In order to diagnose PD accurately, the following information is essential according to the National Parkinson Foundation.
- A detailed medical history and details of physical examination
- A detailed history of current and past medications so that the neurologist can ensure the patient is not taking any medications that will cause symptoms similar to PD
- Results of detailed neurological examination
- United Parkinson’s Disease Rating Scale (UPDRS) recorded during the exam, which is a universal scale of PD symptoms and created to assess and document the exam of the patient comprehensively and compare it with the patient’s future follow-up visits or to communicate the progress of PD symptoms with other neurologists
- Response to medications
From this, it is quite evident that comprehensive and standardized clinical documentation is inevitable for correct diagnosis.

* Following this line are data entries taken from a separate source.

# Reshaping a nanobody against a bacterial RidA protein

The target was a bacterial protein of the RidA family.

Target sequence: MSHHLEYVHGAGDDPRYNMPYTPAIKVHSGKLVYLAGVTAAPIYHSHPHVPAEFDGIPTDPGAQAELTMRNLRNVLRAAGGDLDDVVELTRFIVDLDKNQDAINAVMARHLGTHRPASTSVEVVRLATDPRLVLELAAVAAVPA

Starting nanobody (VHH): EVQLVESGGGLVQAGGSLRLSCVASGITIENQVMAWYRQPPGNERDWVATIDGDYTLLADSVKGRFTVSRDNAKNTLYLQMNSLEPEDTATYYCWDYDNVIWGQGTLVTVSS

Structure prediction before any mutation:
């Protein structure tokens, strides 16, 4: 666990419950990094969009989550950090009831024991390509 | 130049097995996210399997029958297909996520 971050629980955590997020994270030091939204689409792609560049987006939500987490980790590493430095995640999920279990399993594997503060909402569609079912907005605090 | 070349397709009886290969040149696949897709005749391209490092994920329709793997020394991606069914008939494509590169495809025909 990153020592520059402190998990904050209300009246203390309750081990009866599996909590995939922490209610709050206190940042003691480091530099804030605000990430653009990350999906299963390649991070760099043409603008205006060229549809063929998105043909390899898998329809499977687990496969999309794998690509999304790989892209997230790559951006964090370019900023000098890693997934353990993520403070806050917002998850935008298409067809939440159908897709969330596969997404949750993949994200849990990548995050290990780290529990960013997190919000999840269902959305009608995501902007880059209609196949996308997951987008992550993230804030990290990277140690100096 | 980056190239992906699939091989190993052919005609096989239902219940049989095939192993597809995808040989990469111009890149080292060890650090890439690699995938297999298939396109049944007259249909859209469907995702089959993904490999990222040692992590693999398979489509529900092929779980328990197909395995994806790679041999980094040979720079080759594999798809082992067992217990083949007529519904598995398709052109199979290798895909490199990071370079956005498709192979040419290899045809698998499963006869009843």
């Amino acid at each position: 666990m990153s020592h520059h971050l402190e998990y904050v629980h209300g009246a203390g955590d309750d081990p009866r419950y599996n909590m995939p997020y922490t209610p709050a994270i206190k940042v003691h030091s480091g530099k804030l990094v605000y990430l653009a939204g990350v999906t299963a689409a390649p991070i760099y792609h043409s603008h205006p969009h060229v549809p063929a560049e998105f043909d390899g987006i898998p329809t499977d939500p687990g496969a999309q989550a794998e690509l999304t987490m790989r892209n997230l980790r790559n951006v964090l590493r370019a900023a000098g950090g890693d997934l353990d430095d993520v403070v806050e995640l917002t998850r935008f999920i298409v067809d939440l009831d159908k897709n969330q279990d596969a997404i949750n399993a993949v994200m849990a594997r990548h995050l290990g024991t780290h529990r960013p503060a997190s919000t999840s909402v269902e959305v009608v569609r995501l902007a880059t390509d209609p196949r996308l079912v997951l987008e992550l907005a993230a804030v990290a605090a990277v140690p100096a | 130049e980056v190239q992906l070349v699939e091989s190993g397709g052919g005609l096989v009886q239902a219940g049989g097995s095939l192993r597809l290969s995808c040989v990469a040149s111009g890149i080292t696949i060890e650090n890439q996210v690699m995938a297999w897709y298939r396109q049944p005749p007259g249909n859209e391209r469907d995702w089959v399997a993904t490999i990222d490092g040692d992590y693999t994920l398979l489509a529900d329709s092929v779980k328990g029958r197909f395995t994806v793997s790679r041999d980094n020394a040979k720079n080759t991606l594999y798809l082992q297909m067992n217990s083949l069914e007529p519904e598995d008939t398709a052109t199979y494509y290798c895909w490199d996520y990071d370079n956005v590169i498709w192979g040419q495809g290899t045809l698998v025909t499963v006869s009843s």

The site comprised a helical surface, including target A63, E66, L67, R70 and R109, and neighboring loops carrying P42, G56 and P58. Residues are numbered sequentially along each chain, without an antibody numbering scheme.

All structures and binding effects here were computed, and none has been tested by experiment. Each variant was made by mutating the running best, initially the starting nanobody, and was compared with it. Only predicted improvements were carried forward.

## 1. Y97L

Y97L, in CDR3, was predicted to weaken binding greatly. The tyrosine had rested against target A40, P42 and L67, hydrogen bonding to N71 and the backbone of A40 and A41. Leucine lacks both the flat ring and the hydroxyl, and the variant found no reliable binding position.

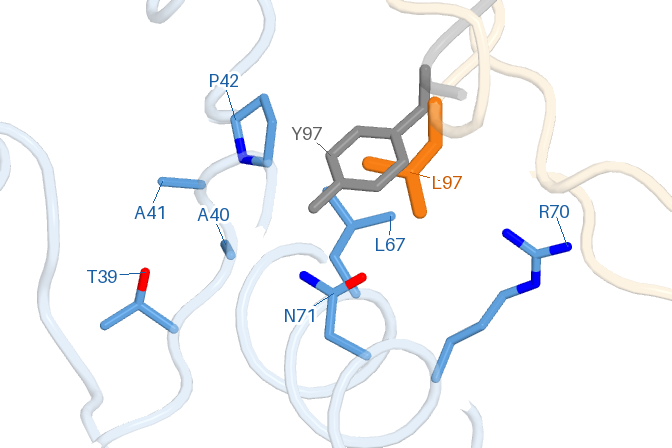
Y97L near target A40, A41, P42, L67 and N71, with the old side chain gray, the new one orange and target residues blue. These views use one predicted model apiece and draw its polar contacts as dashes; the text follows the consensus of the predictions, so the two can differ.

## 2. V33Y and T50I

Such kind of documentation can help neurologists to understand not only motor symptoms, but also non-motor symptoms of PD including cognitive impairment, sleep disturbances, depression and so on. The study author says if you follow the patients and study their responses to medications longer, the probability of making an accurate diagnosis is higher. This means timely clinical documentation comprised of medication response and details of follow up visits can facilitate correct diagnosis.
With built-in symptom based templates for gait disorders, sensory loss etc., and condition-based templates for PD, electronic medical records (EMRs) are quite effective at providing standardized clinical documentation. However, providers must ensure that they avoid errors such as missed data, incorrect data or incomplete data. Such errors will be propagated to other records quickly and the end result may be disastrous. Busy physicians can continue to make use of medical transcription services if they so prefer because reputable transcription companies offer value-added services in this regard. They allow providers to upload their audio files to the medical transcription company’s online platform, where their transcriptionists transcribe the information. After quality review is complete, the transcribed files can be imported into the provider’s EMR system.
EMRs will become more sophisticated with the development of DRT or discrete reportable transcription. With this, providers can continue the method of dictation and transcription instead of using EMR templates. DRT will directly interface the dictated patient information into the appropriate EMR section. Once DRT technology is in place, the returned transcription can be integrated into the EMR system – each piece of data will be sent to its exact location within the EMR.